We will show how to leverage ZeroMQ to build a simple yet powerful RPC for Python code. We will focus on simplicity, the goal being to expose almost any Python module or class to network calls – with very few (if any!) modification to existing code.
We will then explain the purpose and show some use-cases for ZeroMQ special socket types (PUSH/PULL, PUB/SUB, ROUTER/DEALER) to build fan-in and fan-out topologies, as well as asynchronous processing (to avoid blocking when doing long-running requests). A by-product is the ability to scale up job-processing tasks with a message queue, which can even be made broker-less (you don’t have to deploy heavy machinery if you don’t need it).
We will also demonstrate how introspection can make development and debugging easier, exposing docstrings, and provideing a few command-line helpers to poke, debug, and experiment directly from the shell.
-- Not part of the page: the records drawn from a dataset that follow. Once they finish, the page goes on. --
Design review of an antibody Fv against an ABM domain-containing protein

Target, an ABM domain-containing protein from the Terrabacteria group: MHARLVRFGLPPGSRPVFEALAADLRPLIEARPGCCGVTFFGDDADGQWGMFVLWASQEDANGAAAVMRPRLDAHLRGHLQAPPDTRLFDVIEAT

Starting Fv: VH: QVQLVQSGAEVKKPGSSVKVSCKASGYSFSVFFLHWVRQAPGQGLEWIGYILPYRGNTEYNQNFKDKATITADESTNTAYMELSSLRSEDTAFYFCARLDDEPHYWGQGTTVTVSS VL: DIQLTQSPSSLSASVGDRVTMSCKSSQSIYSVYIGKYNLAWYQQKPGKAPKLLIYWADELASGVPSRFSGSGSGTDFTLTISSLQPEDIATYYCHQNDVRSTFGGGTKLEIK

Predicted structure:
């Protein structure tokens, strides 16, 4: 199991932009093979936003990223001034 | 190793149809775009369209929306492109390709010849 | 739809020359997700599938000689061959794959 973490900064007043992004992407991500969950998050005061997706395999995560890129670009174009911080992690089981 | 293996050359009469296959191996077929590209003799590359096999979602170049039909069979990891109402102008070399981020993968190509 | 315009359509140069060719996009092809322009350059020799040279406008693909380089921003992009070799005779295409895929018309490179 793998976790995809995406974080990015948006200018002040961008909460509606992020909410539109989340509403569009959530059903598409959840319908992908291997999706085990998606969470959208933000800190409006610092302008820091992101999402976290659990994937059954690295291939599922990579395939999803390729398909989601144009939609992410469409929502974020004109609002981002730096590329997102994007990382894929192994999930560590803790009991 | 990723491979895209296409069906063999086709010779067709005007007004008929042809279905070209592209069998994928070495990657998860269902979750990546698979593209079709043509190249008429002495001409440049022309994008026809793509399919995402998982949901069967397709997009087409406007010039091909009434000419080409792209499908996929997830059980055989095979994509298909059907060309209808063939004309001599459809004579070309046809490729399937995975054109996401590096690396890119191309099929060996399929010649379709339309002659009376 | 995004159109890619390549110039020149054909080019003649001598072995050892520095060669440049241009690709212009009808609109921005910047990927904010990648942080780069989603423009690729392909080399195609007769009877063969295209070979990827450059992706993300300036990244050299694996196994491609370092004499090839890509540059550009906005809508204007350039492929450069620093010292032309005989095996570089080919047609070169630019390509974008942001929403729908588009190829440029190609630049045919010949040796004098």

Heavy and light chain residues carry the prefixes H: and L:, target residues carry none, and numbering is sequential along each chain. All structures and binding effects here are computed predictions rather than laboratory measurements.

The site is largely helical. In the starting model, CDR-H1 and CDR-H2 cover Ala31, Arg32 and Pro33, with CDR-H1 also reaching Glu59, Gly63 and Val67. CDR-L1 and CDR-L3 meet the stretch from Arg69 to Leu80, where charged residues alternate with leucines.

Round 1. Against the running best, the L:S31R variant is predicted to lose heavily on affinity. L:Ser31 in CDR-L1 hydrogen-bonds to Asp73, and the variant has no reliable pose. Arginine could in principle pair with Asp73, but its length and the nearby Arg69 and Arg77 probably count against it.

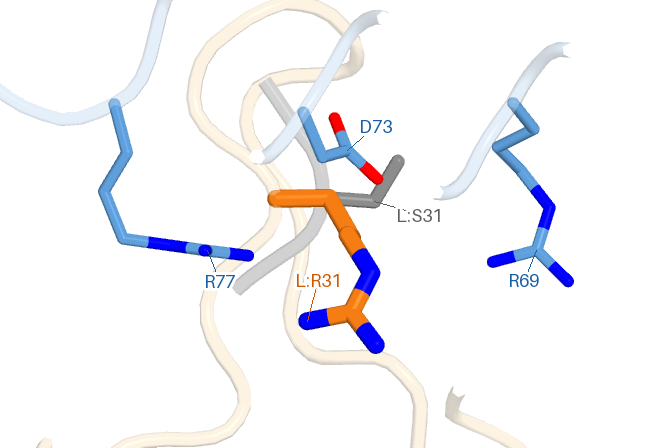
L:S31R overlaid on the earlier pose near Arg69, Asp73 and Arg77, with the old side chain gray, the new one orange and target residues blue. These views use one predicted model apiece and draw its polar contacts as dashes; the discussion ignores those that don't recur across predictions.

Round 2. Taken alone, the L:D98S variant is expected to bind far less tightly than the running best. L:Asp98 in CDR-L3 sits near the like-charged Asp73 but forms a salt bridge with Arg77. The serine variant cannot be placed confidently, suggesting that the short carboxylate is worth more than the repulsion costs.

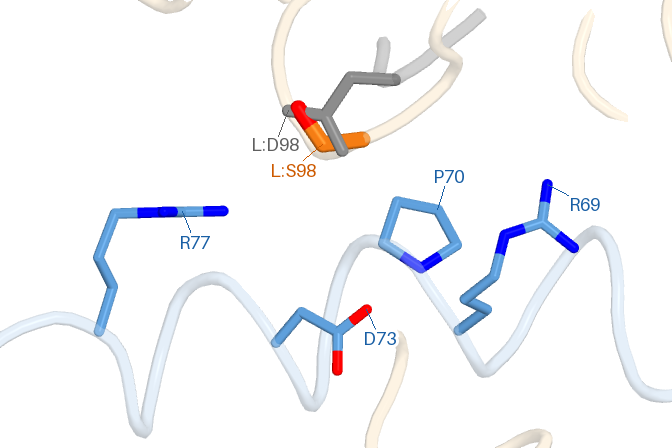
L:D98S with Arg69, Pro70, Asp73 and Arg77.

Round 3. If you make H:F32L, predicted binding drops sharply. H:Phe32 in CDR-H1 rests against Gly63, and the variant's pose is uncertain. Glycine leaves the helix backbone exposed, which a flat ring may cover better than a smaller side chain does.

At the end of the talk (or in a separate talk), we will explain how to implement a tracing framework for distributed RPC. By hooking into the right places, we will show how to get full tracebacks and profiling information; more precisely:
Those guidelines are the result of an on-going development work at dotCloud, and actively used and implemented at the core of our leading Platform-as-a-Service offering.
We don’t expect the audience to be familiar with ZeroMQ or RPC. However, it will certainly help to have basic knowledge of serialization (e.g. pickle) and sockets.